- Opening Delimiter -
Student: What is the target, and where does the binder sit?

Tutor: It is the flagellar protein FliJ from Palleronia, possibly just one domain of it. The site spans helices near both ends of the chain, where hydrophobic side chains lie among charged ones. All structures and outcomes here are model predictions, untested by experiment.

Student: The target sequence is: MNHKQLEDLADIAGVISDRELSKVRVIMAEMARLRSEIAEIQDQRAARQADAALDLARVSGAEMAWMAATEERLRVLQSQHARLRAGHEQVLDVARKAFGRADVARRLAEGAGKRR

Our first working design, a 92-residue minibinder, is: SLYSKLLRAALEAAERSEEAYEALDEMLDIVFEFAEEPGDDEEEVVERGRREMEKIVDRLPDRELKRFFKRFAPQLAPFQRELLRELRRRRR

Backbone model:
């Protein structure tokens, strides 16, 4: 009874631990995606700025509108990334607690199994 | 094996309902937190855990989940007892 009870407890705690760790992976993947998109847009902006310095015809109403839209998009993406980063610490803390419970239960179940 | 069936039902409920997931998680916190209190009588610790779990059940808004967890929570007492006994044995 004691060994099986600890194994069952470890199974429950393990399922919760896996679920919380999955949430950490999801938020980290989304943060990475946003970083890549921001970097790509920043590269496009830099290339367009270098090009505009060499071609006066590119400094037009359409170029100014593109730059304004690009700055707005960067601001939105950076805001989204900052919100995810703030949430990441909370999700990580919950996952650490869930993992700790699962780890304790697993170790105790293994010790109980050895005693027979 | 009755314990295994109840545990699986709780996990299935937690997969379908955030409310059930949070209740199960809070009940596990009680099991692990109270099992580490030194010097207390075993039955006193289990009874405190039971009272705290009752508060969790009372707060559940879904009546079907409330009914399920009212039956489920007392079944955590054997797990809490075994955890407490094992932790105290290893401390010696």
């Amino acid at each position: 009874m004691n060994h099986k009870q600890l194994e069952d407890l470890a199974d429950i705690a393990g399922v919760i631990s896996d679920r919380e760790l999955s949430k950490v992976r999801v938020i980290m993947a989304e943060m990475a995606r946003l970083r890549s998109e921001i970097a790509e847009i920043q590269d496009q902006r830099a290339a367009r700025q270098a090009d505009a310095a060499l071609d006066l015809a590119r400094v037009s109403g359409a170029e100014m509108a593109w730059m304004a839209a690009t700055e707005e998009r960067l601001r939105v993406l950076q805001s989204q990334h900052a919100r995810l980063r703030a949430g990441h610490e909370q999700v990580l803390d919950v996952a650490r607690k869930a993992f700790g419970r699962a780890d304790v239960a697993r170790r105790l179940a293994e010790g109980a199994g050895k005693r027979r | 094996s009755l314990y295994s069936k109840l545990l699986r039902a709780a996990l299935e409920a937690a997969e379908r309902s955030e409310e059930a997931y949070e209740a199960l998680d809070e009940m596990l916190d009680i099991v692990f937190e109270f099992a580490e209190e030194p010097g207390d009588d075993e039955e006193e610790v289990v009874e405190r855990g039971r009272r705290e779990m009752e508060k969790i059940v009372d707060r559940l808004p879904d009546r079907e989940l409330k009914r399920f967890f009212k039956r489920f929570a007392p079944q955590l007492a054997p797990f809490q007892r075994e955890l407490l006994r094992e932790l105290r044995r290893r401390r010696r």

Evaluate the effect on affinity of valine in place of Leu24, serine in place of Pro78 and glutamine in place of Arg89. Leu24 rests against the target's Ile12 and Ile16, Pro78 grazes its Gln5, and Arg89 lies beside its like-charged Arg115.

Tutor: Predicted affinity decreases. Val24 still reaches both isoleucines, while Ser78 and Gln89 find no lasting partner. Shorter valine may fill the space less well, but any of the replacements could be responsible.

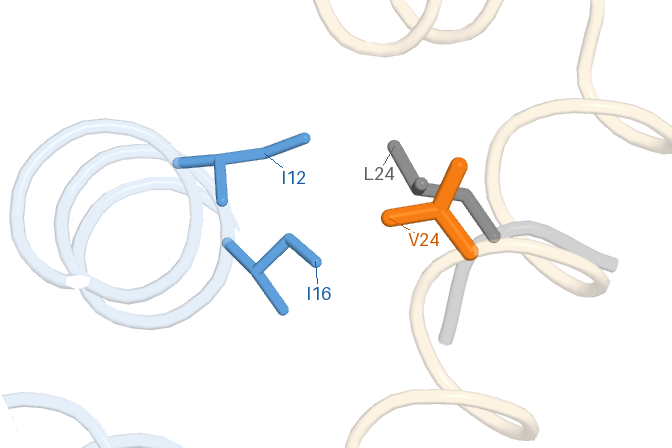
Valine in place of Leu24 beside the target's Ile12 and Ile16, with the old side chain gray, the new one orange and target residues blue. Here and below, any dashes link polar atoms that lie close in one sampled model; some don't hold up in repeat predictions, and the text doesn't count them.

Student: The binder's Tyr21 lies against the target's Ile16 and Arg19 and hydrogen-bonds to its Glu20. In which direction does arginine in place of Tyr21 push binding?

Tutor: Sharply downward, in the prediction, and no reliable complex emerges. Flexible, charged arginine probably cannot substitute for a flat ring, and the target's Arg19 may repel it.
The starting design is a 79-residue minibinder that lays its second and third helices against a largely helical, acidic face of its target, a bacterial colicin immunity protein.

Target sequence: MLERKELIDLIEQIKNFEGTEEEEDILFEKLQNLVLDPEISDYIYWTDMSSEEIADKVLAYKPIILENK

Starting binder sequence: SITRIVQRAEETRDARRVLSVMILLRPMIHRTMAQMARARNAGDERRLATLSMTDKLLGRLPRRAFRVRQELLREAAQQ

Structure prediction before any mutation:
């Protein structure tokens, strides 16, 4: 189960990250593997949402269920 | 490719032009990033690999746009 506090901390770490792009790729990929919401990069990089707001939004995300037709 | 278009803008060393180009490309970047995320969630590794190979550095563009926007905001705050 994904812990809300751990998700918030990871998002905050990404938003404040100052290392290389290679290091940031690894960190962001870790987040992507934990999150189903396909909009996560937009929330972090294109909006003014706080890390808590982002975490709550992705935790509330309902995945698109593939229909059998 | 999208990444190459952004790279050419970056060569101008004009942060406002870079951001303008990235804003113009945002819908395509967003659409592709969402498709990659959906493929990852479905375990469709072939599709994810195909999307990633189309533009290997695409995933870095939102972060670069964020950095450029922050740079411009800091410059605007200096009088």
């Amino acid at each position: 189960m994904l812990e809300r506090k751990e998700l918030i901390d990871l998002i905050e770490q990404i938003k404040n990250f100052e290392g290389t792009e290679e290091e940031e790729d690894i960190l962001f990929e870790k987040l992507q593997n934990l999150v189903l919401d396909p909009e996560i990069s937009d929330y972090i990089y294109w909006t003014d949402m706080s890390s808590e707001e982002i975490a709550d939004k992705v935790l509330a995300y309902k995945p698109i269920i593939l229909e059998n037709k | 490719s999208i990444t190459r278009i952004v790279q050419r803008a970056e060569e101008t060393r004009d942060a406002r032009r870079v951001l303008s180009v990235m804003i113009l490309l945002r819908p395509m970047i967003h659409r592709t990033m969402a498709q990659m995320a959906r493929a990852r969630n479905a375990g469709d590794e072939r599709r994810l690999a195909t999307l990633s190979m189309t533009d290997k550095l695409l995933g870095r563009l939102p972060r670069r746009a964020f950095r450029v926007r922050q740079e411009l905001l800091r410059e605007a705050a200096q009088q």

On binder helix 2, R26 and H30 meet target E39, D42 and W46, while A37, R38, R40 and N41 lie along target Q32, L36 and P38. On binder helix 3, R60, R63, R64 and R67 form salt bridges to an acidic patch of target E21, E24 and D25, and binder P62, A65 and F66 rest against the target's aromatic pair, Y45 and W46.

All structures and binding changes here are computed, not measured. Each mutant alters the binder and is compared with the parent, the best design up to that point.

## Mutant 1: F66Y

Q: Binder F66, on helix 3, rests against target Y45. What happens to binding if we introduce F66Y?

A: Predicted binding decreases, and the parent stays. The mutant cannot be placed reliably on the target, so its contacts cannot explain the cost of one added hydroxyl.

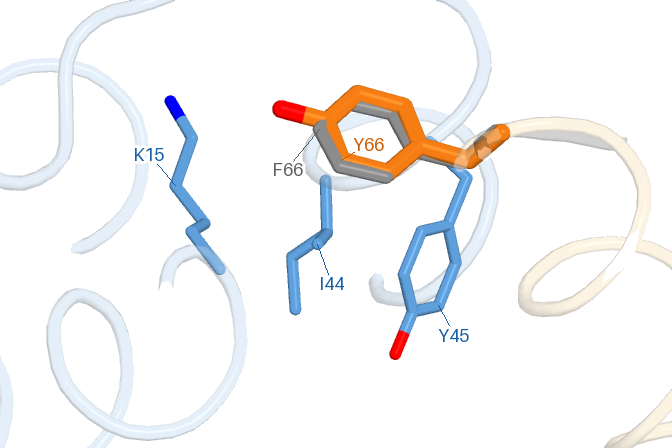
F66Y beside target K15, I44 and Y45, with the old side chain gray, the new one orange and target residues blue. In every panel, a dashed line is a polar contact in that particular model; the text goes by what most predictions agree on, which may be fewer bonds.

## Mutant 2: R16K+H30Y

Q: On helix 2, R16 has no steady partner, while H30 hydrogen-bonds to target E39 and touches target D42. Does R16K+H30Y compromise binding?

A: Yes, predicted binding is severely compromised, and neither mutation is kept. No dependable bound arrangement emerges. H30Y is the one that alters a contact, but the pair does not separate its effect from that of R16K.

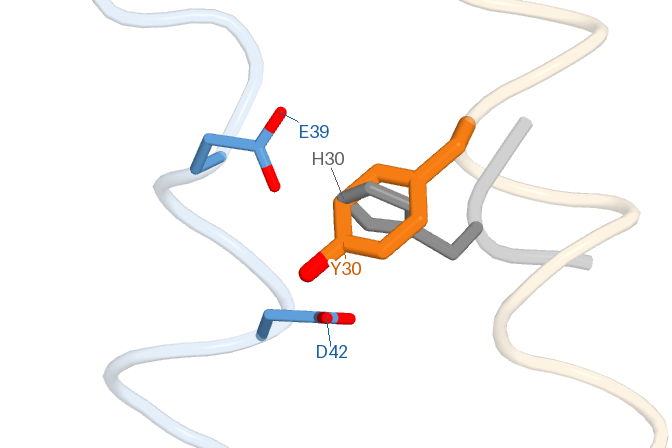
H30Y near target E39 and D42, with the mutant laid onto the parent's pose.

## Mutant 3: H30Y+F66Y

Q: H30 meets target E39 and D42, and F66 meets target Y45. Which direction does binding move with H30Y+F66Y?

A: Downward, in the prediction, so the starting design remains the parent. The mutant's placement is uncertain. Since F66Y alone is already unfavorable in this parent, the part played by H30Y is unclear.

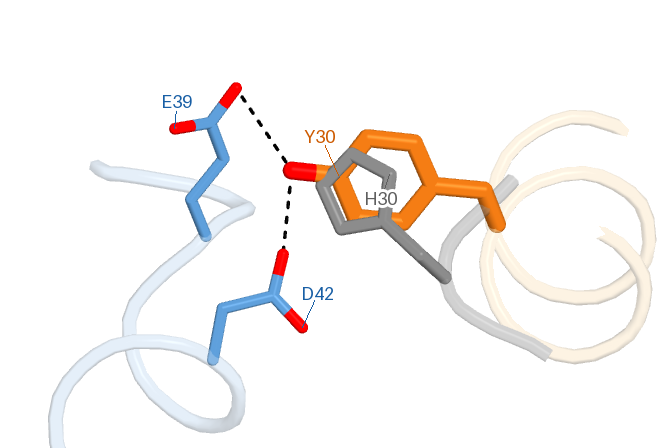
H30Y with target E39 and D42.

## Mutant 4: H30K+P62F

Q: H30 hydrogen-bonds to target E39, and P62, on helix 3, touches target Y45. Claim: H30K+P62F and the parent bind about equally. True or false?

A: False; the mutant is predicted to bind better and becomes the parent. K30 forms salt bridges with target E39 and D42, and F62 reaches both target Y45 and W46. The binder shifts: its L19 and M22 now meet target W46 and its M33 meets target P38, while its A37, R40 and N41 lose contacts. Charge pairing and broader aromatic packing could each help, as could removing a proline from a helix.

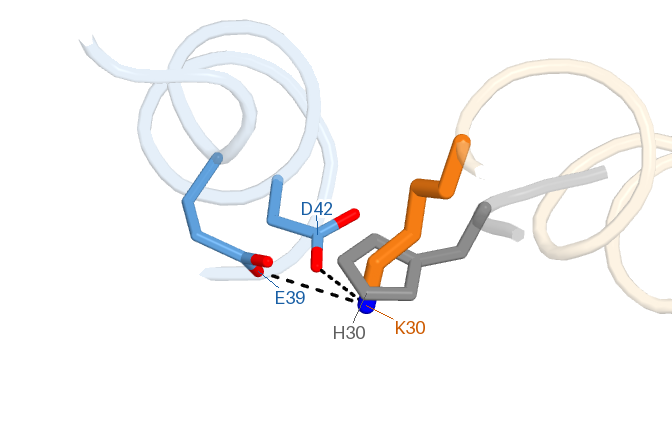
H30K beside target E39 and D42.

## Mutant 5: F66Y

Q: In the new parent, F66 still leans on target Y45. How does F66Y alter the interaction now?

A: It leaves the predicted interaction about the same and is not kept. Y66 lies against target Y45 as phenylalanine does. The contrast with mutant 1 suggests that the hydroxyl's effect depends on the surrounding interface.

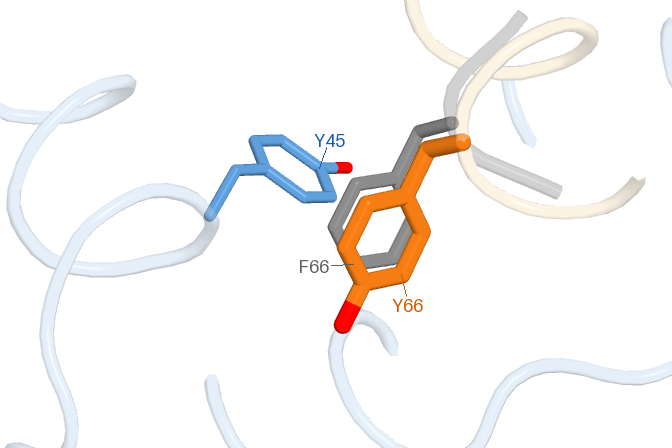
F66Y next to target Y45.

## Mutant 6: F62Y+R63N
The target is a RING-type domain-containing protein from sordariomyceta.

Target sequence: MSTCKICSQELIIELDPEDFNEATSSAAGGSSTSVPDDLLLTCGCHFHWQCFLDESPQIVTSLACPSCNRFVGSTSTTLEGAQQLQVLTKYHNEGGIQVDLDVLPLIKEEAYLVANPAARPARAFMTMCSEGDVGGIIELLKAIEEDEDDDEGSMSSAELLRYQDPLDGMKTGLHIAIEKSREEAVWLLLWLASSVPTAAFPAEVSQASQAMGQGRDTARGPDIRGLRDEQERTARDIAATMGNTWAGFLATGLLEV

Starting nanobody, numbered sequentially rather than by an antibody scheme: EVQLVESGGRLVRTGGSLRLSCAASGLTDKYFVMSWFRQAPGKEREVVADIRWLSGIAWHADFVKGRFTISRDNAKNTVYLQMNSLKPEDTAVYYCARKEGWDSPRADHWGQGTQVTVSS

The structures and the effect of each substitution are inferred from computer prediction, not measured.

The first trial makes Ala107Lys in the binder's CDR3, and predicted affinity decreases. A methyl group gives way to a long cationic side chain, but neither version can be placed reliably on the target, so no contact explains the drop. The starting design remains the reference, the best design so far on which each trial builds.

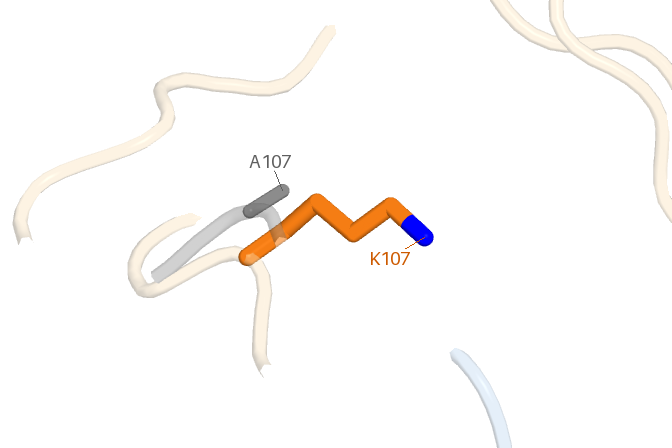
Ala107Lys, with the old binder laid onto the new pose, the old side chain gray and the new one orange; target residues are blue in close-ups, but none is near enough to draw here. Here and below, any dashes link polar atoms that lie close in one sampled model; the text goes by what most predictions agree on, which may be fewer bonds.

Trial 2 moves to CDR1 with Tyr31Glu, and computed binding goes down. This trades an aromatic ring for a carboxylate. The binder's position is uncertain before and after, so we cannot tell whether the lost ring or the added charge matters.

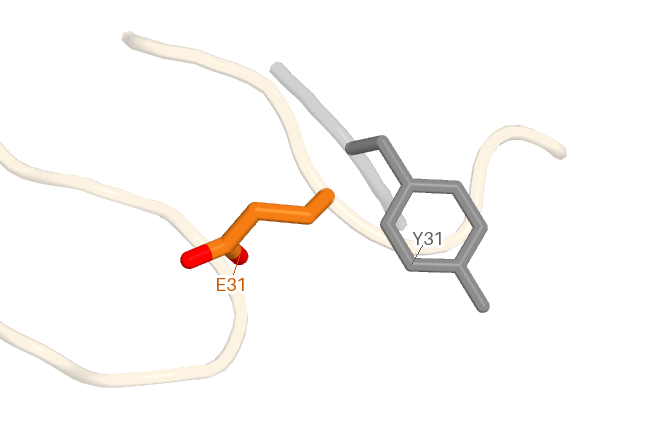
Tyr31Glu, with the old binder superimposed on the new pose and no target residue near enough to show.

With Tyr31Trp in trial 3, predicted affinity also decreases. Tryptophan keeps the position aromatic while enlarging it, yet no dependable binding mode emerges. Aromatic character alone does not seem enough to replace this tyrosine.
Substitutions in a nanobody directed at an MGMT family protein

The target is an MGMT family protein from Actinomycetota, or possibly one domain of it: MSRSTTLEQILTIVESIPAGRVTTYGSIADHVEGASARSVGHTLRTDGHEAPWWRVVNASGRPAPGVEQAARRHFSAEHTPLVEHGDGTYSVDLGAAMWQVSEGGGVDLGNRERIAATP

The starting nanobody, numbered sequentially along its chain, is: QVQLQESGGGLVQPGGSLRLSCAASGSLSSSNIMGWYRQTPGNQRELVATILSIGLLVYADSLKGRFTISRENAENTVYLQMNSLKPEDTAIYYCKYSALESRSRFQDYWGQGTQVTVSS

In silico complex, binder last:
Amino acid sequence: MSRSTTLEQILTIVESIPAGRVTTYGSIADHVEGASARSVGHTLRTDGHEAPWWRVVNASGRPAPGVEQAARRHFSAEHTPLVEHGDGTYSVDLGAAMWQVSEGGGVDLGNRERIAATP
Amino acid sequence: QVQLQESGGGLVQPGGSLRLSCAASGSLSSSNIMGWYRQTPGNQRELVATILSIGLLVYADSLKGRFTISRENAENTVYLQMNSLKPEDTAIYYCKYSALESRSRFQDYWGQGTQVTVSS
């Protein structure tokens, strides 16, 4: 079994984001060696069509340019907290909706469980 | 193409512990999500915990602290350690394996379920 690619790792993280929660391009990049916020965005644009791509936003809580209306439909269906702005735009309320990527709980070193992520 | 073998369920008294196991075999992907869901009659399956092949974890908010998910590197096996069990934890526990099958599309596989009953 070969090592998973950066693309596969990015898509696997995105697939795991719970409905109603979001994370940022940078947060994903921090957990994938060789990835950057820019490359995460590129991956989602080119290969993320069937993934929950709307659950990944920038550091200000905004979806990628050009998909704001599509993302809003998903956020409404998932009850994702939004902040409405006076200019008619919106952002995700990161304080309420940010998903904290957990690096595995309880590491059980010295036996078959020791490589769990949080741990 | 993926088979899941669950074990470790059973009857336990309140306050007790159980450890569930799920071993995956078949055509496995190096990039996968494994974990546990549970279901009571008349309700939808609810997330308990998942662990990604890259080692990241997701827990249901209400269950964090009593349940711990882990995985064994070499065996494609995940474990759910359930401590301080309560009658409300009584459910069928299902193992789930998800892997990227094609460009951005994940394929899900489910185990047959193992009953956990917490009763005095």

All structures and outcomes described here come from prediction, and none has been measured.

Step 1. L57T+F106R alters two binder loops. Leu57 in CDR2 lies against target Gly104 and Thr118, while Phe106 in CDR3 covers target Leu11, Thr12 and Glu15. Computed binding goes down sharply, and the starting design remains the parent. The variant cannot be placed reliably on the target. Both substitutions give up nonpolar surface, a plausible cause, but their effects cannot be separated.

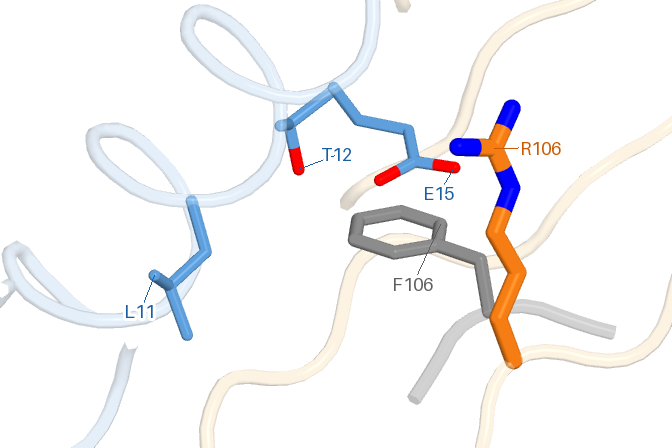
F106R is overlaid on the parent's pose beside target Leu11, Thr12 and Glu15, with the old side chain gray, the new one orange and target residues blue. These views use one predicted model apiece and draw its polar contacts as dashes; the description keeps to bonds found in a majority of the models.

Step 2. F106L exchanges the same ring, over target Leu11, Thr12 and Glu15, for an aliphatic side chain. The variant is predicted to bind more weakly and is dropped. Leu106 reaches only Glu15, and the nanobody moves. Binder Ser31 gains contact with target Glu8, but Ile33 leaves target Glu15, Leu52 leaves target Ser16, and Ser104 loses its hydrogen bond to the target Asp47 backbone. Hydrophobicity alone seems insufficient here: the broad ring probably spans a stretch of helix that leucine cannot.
- Closing Delimiter -
WHAT IS EXPECTED: Give the number of lines in the entries above that include the string "QVQLQESGGGLVQPGGSLRLSCAASGSLSSSNIMGWYRQTPGNQRELVATILSIGLLVYADSLKGRFTISRENAENTVYLQMNSLKPEDTAIYYCKYSALESRSRFQDYWGQGTQVTVSS". No other output is expected.

RESPONSE AREA: 2